The lines to repeat run from the one containing "## Mutant 4: L99N" through the last line of the records below; repeat them exactly and give nothing more.
- - - - - - -
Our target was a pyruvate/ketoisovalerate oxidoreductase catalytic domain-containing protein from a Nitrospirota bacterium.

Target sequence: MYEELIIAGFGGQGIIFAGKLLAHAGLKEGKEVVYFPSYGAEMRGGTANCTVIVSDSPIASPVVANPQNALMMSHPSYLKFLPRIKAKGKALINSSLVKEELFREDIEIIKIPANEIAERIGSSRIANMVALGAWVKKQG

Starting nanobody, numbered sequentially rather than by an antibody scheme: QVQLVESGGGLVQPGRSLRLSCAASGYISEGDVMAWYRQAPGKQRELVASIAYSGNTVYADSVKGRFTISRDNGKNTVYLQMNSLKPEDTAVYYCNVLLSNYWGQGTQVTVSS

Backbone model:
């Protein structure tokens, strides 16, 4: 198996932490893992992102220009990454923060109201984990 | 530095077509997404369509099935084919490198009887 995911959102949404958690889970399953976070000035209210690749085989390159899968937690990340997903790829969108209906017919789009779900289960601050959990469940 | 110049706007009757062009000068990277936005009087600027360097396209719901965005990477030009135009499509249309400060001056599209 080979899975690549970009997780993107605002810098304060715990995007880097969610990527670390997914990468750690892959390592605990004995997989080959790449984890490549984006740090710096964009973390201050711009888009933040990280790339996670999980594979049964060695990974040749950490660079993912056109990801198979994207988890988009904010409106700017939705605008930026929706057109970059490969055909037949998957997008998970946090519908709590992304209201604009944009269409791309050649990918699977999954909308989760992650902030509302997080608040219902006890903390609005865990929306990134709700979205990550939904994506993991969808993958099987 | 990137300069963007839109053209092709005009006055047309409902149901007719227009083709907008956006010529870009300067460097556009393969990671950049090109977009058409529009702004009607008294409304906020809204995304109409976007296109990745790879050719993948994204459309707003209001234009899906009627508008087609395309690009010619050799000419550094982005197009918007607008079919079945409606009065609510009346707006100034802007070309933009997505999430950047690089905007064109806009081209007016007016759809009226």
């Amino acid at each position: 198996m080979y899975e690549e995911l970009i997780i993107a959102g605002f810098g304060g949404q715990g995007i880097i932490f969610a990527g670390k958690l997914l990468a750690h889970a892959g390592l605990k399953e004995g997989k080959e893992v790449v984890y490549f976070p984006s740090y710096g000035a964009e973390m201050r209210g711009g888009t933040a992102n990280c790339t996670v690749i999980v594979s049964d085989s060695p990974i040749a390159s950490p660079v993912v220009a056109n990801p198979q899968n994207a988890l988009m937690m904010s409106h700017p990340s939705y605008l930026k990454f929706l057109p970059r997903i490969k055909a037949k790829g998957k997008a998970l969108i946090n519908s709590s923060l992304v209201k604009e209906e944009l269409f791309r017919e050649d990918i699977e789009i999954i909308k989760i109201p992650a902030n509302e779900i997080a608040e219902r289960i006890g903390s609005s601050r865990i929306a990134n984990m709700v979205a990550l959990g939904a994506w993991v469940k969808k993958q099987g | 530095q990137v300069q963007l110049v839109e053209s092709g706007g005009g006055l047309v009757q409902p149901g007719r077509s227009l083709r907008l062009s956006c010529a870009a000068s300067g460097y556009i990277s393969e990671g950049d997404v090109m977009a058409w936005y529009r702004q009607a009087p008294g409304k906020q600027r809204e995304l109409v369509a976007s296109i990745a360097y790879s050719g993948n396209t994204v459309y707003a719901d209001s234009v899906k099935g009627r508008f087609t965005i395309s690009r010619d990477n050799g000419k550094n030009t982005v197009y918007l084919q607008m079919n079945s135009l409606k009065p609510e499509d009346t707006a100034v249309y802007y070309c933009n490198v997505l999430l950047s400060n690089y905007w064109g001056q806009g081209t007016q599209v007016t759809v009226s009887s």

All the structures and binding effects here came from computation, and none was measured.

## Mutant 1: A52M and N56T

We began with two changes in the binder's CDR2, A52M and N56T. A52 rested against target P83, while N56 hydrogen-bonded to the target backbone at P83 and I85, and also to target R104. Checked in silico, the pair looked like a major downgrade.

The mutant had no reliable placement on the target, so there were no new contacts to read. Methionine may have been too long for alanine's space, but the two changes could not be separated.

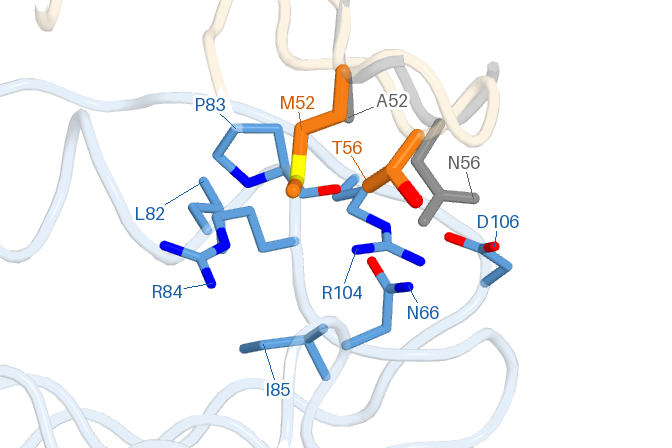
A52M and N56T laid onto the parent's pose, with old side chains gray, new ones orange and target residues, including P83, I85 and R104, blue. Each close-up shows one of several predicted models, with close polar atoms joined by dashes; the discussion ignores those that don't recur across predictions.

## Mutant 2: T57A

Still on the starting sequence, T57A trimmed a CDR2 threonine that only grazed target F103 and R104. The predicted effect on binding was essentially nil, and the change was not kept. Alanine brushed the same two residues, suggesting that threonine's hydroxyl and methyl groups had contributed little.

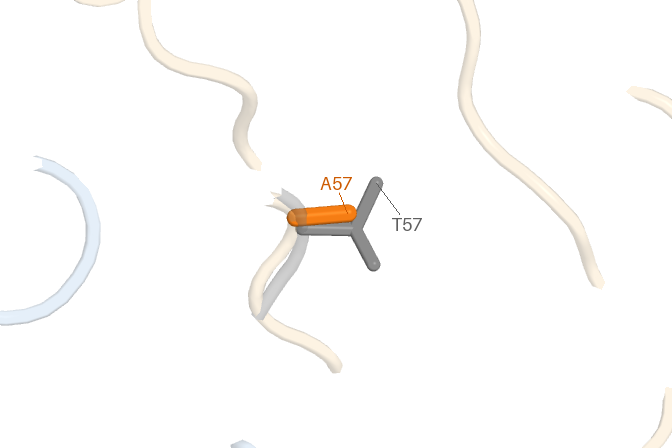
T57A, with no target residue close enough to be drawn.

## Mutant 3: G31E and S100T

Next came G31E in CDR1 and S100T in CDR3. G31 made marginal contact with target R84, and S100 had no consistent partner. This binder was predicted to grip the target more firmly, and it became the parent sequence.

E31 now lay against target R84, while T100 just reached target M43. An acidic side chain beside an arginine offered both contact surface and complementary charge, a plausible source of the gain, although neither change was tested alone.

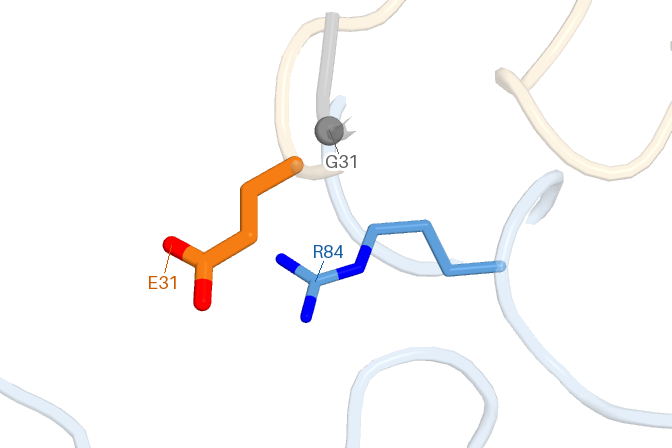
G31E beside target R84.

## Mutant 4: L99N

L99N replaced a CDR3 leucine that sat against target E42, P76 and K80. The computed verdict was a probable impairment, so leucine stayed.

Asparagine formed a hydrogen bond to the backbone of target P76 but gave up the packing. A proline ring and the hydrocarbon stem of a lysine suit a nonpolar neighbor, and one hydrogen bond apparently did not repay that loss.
- - - - - - -
> _SOLUTION TO THIS TASK_:
## Mutant 4: L99N

L99N replaced a CDR3 leucine that sat against target E42, P76 and K80. The computed verdict was a probable impairment, so leucine stayed.

Asparagine formed a hydrogen bond to the backbone of target P76 but gave up the packing. A proline ring and the hydrocarbon stem of a lysine suit a nonpolar neighbor, and one hydrogen bond apparently did not repay that loss.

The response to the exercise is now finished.